Meski tidak ditemukan bukti adanya kesalahan baik di lokasi kejadian maupun saat pemeriksaan, namun Inspektur Rudy Soik tidak bisa membuktikan bahwa penyelidikan telah dilakukan sesuai SOP penyidikan.
Namun keputusan PTDH itu diambil berdasarkan sejumlah laporan polisi dan bukti-bukti tindak pidana lain yang berhasil diselesaikan kepolisian NTT.
Dulu, Rudy Soik buka suara soal sanksi pemberhentian atau Pemberhentian Tidak Dengan Hormat (PTDH) usai penyidikan kasus mafia Bahan Bakar Minyak (BBM) Solar.
Rudy yang sebelumnya bekerja sebagai KBO Badan Reserse Kriminal Kota Kupang mengaku kaget dengan keputusan pemecatan dirinya. Dia menyebut perintah deportasi itu sebuah kekejian.
“Saat saya memasang garis polisi pada mafia minyak dengan menggunakan barcode nelayan, betapa saya diadili oleh PTDH. Saya kaget dengan keputusan itu, tapi bagus, sebagai warga negara yang taat hukum, saya mengikuti prosesnya. detikcom, Senin (14/10).
Rudy mengungkapkan, dirinya mendapat tekanan selama proses holding Komite Pemerataan NTT (KKEP). Sebab, ia memilih tak menghadiri sidang vonis pada Jumat (11/10) setelah mengikuti sidang pada Rabu (9/10).

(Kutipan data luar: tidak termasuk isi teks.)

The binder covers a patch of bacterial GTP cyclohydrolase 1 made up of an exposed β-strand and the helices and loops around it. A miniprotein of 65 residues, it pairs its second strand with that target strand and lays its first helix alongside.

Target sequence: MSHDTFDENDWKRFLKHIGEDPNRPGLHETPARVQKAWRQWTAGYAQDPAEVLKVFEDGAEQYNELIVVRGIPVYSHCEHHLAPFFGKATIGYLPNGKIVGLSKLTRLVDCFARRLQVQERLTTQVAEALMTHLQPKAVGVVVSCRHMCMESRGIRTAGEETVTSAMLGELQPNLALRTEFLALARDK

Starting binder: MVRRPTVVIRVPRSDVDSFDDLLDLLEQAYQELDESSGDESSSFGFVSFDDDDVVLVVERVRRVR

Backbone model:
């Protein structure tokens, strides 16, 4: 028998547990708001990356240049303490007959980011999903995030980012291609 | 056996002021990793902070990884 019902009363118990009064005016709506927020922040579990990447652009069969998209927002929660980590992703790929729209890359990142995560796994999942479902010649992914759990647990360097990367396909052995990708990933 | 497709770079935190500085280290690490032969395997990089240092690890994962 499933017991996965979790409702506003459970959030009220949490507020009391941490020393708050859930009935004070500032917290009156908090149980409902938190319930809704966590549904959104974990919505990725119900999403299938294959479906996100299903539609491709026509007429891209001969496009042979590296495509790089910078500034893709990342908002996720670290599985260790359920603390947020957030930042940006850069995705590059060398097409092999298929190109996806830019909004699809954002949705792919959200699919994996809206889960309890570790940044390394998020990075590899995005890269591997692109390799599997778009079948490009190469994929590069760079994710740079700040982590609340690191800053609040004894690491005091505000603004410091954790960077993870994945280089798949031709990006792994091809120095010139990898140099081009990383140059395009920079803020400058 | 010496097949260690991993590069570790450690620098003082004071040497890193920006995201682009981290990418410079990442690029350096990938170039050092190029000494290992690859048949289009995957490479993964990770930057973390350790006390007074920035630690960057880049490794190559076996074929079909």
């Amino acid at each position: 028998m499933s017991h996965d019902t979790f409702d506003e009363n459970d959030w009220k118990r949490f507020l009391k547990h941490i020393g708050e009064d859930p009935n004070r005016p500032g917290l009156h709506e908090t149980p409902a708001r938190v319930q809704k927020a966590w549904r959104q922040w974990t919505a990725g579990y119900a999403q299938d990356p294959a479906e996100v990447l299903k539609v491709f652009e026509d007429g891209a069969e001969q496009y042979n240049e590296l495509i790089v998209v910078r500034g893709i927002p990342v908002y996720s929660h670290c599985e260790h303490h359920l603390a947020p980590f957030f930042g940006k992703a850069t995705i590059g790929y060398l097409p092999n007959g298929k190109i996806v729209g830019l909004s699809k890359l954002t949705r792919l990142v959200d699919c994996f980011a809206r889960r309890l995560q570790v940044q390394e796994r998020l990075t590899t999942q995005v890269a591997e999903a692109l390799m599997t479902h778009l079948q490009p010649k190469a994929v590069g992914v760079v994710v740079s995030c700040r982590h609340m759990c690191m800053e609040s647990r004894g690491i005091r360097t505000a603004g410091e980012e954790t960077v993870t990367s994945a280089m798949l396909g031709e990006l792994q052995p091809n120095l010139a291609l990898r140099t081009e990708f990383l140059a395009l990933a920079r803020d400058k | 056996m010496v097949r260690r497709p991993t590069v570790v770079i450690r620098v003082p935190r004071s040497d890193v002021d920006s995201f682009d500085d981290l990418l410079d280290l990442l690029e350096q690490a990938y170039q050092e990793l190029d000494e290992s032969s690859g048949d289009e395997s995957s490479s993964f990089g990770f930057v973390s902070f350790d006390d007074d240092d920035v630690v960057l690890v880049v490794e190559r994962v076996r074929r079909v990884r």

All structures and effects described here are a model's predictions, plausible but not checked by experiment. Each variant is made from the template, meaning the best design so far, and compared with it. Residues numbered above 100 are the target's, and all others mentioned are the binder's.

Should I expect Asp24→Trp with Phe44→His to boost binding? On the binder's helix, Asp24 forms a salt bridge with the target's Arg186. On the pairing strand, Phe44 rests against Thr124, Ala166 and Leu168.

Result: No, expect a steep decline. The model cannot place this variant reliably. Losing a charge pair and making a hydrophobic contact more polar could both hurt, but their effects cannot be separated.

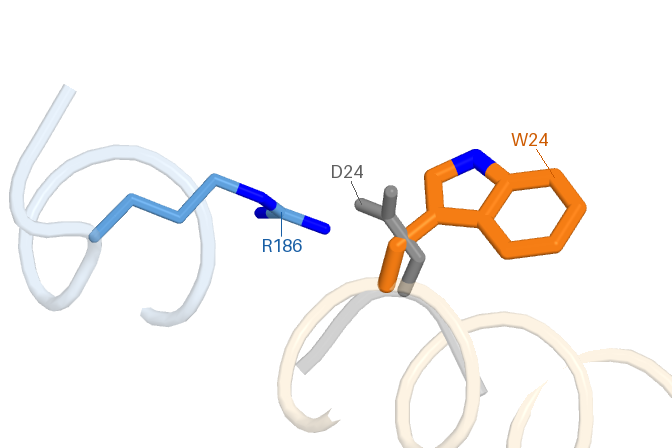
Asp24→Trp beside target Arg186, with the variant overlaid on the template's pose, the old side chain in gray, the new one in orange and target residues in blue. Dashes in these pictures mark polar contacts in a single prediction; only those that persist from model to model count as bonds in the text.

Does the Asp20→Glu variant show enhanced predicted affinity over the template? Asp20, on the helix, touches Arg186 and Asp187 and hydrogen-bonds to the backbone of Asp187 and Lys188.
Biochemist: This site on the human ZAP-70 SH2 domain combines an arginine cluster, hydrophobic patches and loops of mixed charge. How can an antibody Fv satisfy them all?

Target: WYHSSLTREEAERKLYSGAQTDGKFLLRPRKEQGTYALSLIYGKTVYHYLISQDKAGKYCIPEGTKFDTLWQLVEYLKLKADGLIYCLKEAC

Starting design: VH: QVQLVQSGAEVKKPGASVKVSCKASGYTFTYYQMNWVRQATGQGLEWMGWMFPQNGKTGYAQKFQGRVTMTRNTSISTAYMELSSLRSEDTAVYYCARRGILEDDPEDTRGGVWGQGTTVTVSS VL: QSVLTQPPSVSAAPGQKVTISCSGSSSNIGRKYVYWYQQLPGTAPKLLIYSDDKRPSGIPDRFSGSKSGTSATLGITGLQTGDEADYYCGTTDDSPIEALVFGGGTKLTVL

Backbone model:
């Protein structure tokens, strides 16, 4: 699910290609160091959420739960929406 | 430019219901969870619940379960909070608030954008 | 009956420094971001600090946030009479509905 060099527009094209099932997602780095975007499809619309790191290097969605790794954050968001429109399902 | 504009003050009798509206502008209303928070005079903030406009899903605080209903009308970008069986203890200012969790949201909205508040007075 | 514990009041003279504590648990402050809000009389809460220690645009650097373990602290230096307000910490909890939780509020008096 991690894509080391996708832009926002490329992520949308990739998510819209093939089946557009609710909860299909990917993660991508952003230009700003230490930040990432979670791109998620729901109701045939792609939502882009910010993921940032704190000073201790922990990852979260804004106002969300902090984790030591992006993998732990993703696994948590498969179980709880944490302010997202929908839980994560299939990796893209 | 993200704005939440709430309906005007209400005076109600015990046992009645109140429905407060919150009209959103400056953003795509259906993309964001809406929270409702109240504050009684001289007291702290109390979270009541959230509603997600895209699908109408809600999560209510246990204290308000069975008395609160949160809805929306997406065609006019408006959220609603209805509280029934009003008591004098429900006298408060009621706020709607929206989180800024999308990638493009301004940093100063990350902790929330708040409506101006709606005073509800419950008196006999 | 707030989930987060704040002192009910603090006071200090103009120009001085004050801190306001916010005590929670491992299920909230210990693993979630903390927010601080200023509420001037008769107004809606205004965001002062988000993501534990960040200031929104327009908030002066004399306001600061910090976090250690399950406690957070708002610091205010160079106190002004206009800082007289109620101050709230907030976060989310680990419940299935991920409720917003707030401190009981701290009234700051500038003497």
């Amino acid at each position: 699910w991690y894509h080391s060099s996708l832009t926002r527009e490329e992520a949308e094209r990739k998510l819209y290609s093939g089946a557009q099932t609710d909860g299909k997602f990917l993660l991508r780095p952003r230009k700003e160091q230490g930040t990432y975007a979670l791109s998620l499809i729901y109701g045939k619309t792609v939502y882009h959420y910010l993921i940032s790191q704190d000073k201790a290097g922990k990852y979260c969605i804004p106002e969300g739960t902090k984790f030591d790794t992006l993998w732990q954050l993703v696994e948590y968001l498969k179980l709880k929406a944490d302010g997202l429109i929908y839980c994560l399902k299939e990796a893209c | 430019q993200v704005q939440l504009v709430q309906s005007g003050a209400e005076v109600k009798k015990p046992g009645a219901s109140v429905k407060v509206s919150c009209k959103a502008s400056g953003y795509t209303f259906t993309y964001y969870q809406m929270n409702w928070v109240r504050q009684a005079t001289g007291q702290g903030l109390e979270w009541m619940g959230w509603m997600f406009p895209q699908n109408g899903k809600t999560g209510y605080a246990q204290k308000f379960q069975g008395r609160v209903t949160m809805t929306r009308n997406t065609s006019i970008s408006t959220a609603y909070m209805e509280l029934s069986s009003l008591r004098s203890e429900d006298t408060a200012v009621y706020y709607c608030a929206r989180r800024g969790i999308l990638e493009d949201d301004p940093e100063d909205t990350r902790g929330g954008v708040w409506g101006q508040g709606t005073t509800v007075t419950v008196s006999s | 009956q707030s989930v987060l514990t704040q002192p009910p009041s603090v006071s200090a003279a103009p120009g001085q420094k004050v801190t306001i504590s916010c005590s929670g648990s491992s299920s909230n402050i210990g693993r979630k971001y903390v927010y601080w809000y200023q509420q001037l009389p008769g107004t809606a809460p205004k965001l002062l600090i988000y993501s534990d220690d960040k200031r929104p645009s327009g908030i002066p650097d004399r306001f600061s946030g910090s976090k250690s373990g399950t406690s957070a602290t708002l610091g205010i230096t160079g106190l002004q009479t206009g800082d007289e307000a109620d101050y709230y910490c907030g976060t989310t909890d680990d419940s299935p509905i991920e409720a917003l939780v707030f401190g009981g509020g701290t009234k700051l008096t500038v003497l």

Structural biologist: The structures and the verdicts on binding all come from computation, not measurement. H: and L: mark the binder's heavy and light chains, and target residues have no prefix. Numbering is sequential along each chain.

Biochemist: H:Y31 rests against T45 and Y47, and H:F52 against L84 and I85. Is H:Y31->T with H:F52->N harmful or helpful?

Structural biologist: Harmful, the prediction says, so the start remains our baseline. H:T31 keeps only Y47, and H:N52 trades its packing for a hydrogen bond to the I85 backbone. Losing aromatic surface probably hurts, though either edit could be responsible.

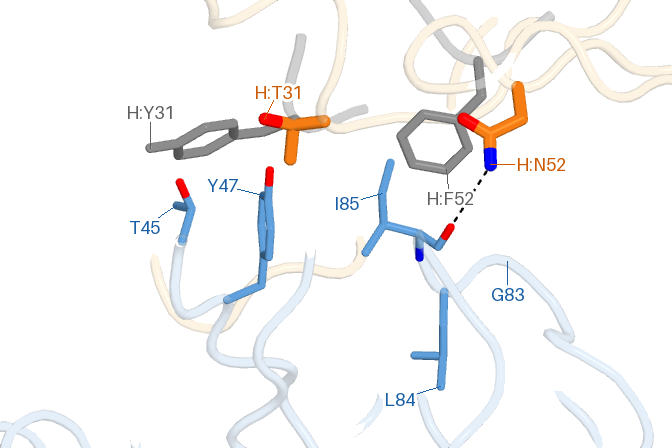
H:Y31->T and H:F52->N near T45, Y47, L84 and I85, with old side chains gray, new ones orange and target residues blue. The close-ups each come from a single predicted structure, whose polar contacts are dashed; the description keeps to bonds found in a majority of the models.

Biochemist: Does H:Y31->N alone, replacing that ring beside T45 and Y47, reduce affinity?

Selain itu, kata Rudy, kasus KKEP hanya fokus pada sistem pemasangan garis polisi yang melanggar prosedur.
“Saya sangat tegas dalam memberikan keterangan saat itu. Misalnya kalau ada polisi, ada beberapa catatan hari itu, tapi tentu saja (pimpinan pengadilan) memaksa saya untuk memberi tahu mereka hanya pada tanggal 27 (Juni 2024), kata Rudy.
“Komisi kasus menanyakan kenapa saya memasang garis polisi, itu yang mereka minta saya jelaskan, tapi saya tidak diberi tempat untuk menjelaskan sampai akhirnya saya ditangkap pada tanggal 27,” ujarnya. .
Rudy pun menjelaskan, dalam pemeriksaan ia diberi kesempatan untuk menanyakan kepada Ahmad Ansar mengenai kepemilikan bahan bakar yang disimpan dalam jumlah tersebut.
Ahmad mengaku kepada Rudy, BBM ilegal yang disimpannya diserahkan ke Satuan Kriminal Khusus (Ditkrimsus) Polda NTT. Di ruang sidang, Rudy kembali menanyakan beberapa fakta kepada Algazali. Saat itu, Algazali juga mengaku telah memberikan uang sebesar sepuluh juta kepada seorang anggota polisi di Polda NTT terkait kasus BBM.
Namun, kata Rudy, komisi yang menangani kasus tersebut menilai kasus ini tidak perlu dibicarakan lebih lanjut karena diperkirakan akan menyebar ke daerah yang jauh.
Di sisi lain, Divisi Propam Polri akan memberikan bantuan kepada Divisi Propam Kabupaten Nusa Tenggara Timur dalam penanganan kasus Rudy.
Kepala Propam Polri Irjen Abdul Karim mengatakan pihaknya memberikan bantuan untuk memastikan dan menjaga seluruh proses penyidikan berjalan lancar.
“Itu tanggung jawab Polda (NTT). Kita akan bantu, tapi masalahnya ditangani Polda. Bantuan dari Divpropam (Polri) ada,” ujarnya kepada wartawan, Senin (14/10). . ).